Bharara was convinced that this "message is getting out there fairly loud and clear. I have spoken about this at business schools, and I'll tell you what I tell them -- make sure at all times that your desire to be successful and to maximise your profits never trumps your desire to maintain your integrity and the highest ethical standards for yourself and your business."
During one of these interviews, while noting that his batting average in terms of prosecutions had been impeccable and in baseball lingo, he had been hitting home run after home run -- in fact many out of the park vis-a-vis Rajaratnam and Gupta -- with hardly any strikes at all, and if he was apprehensive that any day soon, a curve ball may suddenly appear out or the blue, Bharara shot back, "When we bring cases that are appropriate to bring, we believe we can prove beyond a reasonable doubt that justice will be served if we bring them."
But while confident of the team he leads and the extensive research and brain-storming that goes into each and every prosecution-- whether it be big or small, involving a petty criminal or a mighty Wall Street insider with powerful political connections -- Bharara acknowledged, "Everyone loses cases, and I have lost cases as a line prosecutor. So, there's no doubt there will be cases that we lost. But we don't worry about that too much."
"I know I keep repeating myself, but what we do is, we find evidence of serious crimes and we bring these cases and we try them as hard as we can, but there may be times a jury may not agree with us or time and time it may not go the way we expect it to go. But we only bring those cases that we think are appropriate to bring and you can't get overly concerned about numbers and statistics. We don't follow them too much."
Bharara, who has been dubbed in the mainstream financial press as the New Sheriff of Wall Street while others have legitimately referred to him as one of the most powerful people in New York, said he tended to ignore these characterisations.
"What is important to me is maintaining the tradition of the office. When you come up the hallway, going back to 1900, the last century, are the pictures of the US attorneys (of the Southern District of New York) who have served here," he saysid.
"Some of them have gone on to very impressive careers and there's a legacy. That's the legacy I care about -- not whether or not someone dubbed them the Sheriff of Wall Street or said they were powerful or not."
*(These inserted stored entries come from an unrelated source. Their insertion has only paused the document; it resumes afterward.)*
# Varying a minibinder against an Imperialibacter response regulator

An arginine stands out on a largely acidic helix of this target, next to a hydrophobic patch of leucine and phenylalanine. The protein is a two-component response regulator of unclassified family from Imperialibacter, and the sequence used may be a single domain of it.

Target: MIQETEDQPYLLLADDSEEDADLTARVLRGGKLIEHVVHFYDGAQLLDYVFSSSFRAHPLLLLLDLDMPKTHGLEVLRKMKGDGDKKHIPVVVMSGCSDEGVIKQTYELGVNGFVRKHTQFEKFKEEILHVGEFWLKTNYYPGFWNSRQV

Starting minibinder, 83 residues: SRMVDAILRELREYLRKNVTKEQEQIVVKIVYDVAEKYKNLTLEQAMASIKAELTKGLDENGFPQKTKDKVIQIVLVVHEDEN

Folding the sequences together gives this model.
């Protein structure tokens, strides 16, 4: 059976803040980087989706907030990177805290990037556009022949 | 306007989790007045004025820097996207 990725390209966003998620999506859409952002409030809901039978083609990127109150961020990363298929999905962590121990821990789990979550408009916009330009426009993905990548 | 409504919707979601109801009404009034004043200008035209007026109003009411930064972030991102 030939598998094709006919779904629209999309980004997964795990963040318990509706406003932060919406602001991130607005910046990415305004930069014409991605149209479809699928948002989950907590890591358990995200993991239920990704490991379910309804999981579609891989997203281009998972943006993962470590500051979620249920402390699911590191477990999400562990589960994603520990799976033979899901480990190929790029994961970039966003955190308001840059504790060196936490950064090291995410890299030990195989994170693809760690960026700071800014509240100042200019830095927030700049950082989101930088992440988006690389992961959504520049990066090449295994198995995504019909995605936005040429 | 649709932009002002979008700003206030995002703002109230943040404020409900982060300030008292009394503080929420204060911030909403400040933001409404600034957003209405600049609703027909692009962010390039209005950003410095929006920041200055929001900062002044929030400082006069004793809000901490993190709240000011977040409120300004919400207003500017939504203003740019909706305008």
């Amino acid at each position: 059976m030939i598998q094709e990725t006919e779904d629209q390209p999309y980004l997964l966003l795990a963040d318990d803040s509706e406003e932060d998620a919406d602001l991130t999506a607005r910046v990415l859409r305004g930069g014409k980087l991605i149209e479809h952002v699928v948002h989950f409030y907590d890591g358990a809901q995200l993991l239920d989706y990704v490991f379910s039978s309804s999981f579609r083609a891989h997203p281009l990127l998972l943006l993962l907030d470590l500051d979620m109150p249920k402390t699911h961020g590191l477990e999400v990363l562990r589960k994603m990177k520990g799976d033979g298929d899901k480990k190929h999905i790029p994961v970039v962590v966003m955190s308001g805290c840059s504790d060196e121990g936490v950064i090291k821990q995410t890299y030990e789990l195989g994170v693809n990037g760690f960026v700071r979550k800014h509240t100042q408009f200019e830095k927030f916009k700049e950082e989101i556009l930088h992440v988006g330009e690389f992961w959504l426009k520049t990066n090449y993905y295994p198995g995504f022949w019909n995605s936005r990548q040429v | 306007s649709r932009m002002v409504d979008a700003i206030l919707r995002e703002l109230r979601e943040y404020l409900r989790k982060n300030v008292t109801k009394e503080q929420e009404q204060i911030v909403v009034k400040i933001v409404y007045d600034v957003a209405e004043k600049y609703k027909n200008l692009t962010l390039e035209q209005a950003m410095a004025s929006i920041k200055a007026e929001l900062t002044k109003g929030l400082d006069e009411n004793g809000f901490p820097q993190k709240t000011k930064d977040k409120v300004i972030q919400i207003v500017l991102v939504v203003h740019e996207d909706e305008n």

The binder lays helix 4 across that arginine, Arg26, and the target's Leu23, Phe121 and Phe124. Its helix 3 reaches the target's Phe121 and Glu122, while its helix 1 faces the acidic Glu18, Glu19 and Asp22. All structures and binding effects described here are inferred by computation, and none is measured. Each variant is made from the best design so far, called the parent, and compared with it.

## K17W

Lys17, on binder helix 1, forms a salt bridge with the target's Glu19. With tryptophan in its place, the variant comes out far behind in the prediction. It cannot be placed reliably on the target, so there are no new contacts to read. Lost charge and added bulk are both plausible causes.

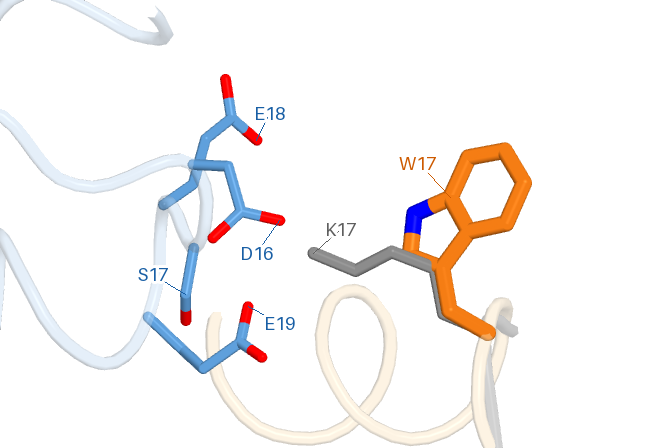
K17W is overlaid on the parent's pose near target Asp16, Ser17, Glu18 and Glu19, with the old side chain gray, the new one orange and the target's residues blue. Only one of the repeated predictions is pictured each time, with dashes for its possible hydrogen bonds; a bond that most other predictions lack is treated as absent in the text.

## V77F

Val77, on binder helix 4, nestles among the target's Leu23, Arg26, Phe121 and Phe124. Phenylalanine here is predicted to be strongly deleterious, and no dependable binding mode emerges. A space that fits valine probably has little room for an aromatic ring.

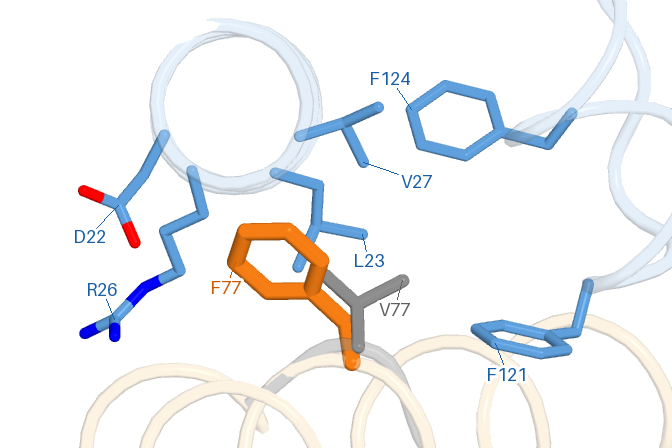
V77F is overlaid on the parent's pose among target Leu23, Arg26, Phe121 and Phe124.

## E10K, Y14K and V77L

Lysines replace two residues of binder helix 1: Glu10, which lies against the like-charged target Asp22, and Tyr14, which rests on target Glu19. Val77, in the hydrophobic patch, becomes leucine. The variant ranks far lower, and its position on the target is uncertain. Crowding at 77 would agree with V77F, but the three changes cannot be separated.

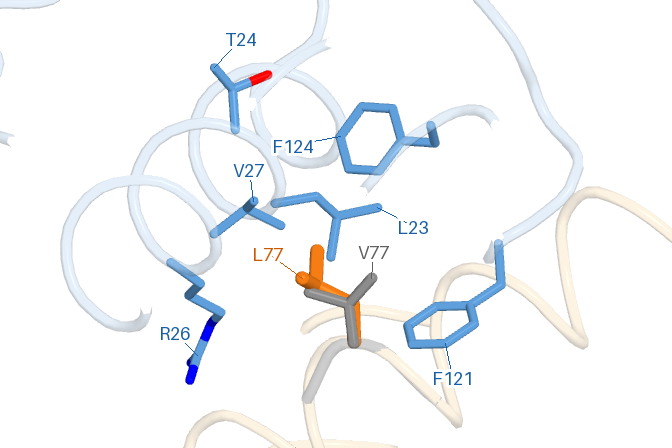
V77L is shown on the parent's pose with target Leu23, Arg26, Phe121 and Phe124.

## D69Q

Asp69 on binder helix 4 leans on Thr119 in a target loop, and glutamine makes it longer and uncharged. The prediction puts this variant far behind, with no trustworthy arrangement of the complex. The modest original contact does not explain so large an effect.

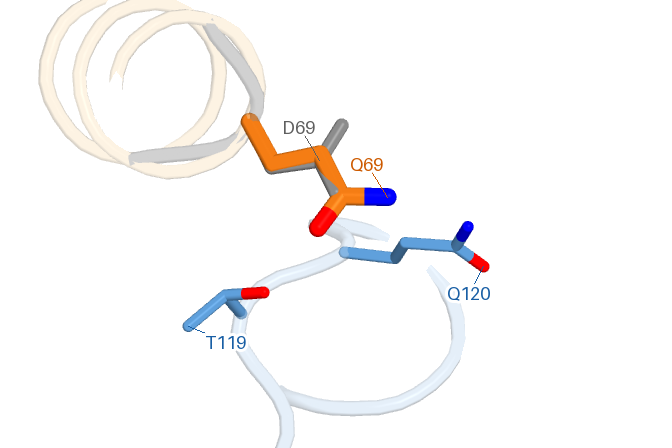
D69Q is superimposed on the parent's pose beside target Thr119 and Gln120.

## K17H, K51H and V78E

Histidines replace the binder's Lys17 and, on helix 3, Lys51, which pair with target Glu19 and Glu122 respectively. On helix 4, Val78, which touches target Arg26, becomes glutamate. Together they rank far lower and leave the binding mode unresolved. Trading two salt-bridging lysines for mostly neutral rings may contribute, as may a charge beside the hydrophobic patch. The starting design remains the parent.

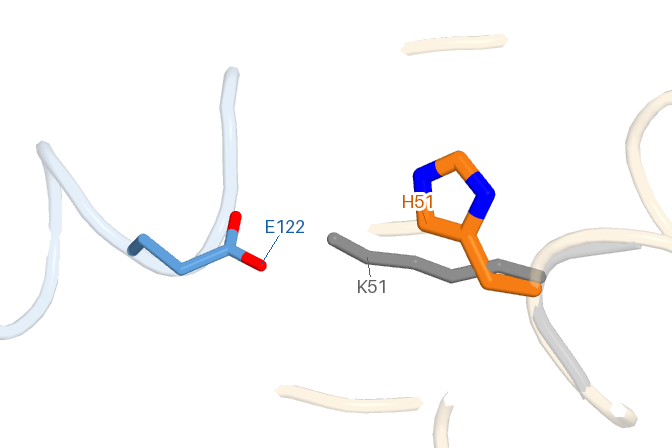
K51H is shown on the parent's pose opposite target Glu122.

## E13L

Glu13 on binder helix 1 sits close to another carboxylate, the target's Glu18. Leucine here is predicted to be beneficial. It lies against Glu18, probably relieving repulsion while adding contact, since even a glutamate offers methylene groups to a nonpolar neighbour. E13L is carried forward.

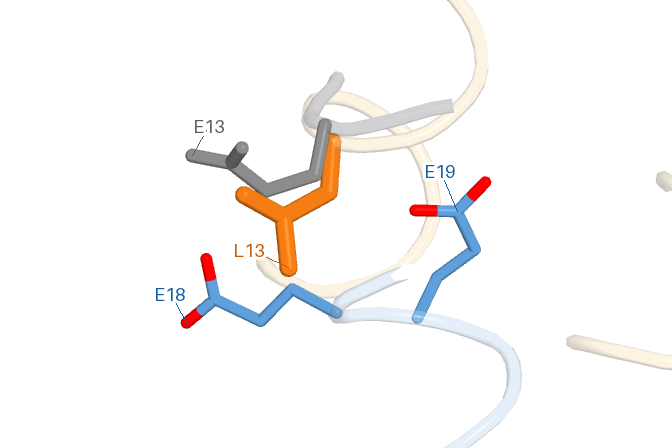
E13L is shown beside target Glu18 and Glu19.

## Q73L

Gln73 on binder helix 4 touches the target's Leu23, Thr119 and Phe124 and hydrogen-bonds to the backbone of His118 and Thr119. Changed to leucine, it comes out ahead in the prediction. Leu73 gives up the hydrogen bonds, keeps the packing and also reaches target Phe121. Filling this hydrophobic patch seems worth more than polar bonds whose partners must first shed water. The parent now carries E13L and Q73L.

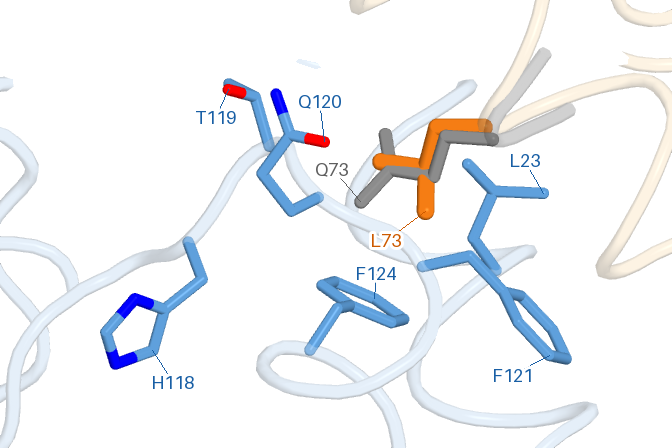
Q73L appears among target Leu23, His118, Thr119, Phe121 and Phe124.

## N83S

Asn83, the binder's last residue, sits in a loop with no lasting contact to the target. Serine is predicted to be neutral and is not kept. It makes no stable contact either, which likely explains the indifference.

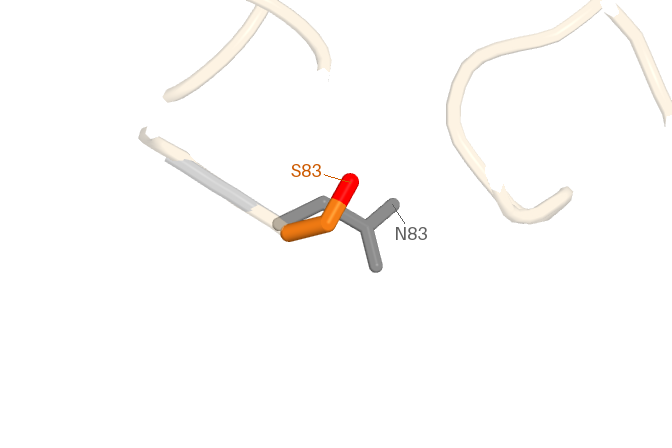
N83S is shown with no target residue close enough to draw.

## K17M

Bharara said, "Their legacy -- the best among them -- was to be a leader in an office like this where power and unbelievable ability to affect people's lives was discharged with great wisdom, discretion and fairness."
"At the end of the day, the best among them were considered tough and aggressive, but also fair and decent and reasonable human beings. If I can leave this office, and if people say that about me then, that's the legacy I care about," he said.